To calculate the electric force on a 10 nC charge located at (0,2,4) due to the point charges at (3,2,1) and (-1,-2,-3), we can use Coulomb's law. Coulomb's law states that the electric force between two point charges is directly proportional to the product of their charges and inversely proportional to the square of the distance between them.
Step 1: Calculate the distance between the charge at (0,2,4) and the charge at (3,2,1).

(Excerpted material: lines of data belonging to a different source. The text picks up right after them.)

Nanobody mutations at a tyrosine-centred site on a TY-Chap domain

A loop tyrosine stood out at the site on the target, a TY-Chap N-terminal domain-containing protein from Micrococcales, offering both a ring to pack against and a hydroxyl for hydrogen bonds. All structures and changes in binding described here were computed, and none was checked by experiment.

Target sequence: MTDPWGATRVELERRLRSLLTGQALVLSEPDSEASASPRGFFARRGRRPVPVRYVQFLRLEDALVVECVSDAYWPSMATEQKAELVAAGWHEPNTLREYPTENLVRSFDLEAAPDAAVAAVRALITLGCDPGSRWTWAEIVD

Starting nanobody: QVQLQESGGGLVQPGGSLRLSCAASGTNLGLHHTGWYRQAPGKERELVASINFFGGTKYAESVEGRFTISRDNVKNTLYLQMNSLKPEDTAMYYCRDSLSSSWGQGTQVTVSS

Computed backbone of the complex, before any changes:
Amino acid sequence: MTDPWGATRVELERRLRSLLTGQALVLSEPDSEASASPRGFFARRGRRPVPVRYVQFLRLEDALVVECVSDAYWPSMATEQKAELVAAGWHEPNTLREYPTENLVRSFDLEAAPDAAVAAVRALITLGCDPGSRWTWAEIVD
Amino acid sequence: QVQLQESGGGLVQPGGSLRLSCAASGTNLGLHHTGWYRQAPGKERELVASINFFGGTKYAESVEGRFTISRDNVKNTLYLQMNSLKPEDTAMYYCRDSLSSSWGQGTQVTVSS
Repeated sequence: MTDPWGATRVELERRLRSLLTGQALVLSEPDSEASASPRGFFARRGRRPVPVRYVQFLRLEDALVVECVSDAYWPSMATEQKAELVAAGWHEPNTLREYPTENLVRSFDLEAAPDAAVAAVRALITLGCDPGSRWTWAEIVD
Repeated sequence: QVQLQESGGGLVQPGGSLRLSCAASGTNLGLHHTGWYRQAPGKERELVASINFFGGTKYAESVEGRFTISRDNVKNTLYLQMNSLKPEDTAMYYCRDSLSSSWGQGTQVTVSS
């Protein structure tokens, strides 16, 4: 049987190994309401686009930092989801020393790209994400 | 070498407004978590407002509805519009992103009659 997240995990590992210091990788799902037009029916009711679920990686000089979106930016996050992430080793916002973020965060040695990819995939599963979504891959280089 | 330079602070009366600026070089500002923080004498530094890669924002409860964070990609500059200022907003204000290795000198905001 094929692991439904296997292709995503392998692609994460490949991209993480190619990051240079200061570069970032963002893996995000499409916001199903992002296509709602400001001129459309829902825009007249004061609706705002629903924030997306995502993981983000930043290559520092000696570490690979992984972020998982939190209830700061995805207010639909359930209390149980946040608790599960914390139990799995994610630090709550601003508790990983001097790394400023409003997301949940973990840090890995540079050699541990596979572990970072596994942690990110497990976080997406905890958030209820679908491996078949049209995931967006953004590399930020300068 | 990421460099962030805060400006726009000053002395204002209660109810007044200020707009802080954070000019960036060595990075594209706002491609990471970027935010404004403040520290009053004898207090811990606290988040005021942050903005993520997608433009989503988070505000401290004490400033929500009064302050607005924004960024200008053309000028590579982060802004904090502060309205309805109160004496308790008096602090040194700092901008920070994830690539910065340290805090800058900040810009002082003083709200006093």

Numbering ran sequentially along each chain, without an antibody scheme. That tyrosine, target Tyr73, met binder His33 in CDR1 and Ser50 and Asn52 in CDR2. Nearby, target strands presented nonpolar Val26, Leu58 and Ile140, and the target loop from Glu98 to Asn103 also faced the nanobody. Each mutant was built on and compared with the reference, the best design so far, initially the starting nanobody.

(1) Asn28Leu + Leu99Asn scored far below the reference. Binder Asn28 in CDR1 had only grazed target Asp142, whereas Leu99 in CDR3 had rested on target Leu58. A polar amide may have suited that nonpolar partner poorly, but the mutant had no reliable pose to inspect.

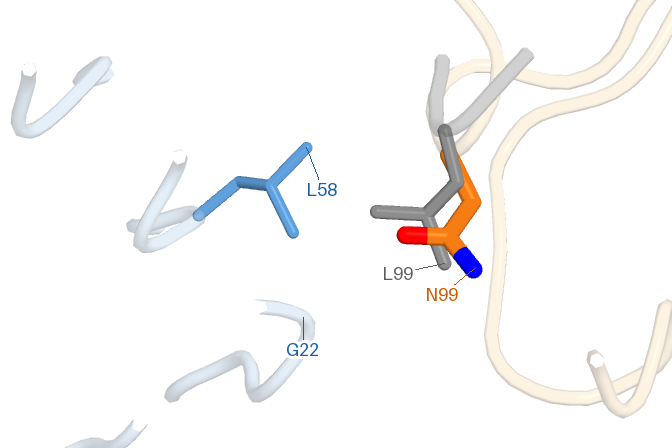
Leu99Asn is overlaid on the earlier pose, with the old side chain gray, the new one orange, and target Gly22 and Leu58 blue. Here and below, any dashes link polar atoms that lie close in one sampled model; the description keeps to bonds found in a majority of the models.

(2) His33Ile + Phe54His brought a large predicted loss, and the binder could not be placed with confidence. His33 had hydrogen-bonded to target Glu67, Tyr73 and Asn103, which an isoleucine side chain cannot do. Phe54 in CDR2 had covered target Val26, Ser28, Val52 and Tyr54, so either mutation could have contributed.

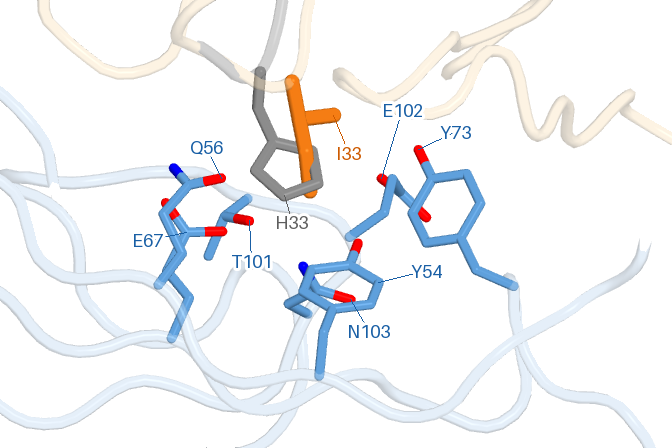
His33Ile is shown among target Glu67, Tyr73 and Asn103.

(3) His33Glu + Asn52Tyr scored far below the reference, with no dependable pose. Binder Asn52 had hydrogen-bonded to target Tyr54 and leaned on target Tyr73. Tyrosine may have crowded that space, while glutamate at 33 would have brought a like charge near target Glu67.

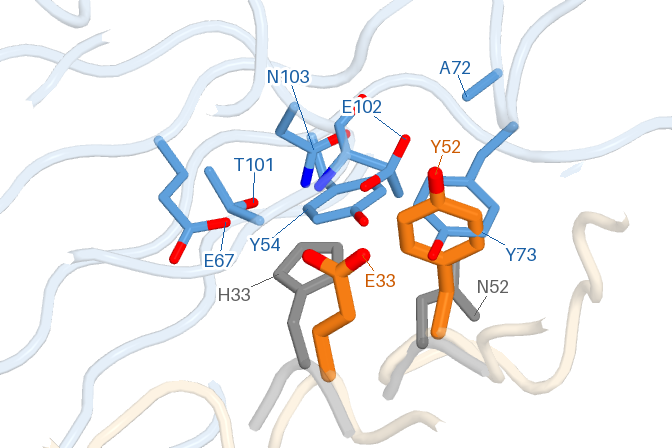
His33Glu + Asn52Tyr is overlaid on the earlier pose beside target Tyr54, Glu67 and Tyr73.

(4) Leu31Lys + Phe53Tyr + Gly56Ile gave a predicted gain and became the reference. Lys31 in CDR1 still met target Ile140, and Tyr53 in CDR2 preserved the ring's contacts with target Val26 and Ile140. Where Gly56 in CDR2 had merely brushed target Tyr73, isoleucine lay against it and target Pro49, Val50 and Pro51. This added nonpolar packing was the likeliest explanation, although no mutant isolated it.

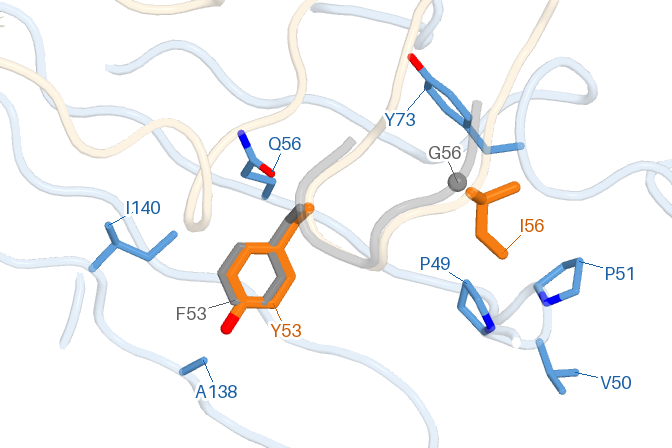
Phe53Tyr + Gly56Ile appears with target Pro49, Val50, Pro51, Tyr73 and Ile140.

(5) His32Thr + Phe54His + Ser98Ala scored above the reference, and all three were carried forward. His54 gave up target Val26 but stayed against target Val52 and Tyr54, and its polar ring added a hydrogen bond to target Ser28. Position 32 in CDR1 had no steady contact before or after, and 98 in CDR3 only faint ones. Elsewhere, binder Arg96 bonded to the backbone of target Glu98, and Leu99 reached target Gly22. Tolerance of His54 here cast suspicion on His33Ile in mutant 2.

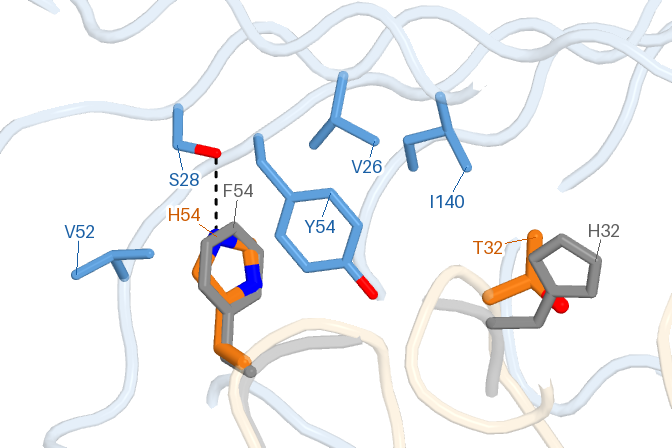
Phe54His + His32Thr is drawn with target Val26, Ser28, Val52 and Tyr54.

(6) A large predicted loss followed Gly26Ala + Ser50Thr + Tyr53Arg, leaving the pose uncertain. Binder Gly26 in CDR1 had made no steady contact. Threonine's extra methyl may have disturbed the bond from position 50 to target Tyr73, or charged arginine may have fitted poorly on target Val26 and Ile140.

The distance between two points in three-dimensional space can be calculated using the distance formula:
d = √((x2-x1)^2 + (y2-y1)^2 + (z2-z1)^2)
Substituting the values, we get:
d = √((3-0)^2 + (2-2)^2 + (1-4)^2)
d = √(9 + 0 + 9)
d = √18
d = 3√2
Step 2: Calculate the electric force between the charges.
Using Coulomb's law, the electric force (F) between two point charges (q1 and q2) is given by the formula:
F = (k * |q1 * q2|) / d^2
where k is the electrostatic constant.
Substituting the values, we get:
F = (k * |10 * 2 * 10^-9 * 4 * 10^-9|) / (3√2)^2
F = (9 * 10^9 * 20 * 10^-18) / (3√2)^2
F = (180 * 10^-9) / (9 * 2)
F = 10 * 10^-9
F = 10 * 10^-9 N
Therefore, the electric force on the 10 nC charge located at (0,2,4) due to the point charges at (3,2,1) and (-1,-2,-3) is 10 * 10^-9 Newtons.
To calculate the electric field intensity at the point (0,2,4), we can use the formula:
E = F / q
where E is the electric field intensity and q is the charge experiencing the force.
Substituting the values, we get:
E = (10 * 10^-9 N) / (10 * 10^-9 C)
E = 1 N/C
Therefore, the electric field intensity at the point (0,2,4) is 1 N/C.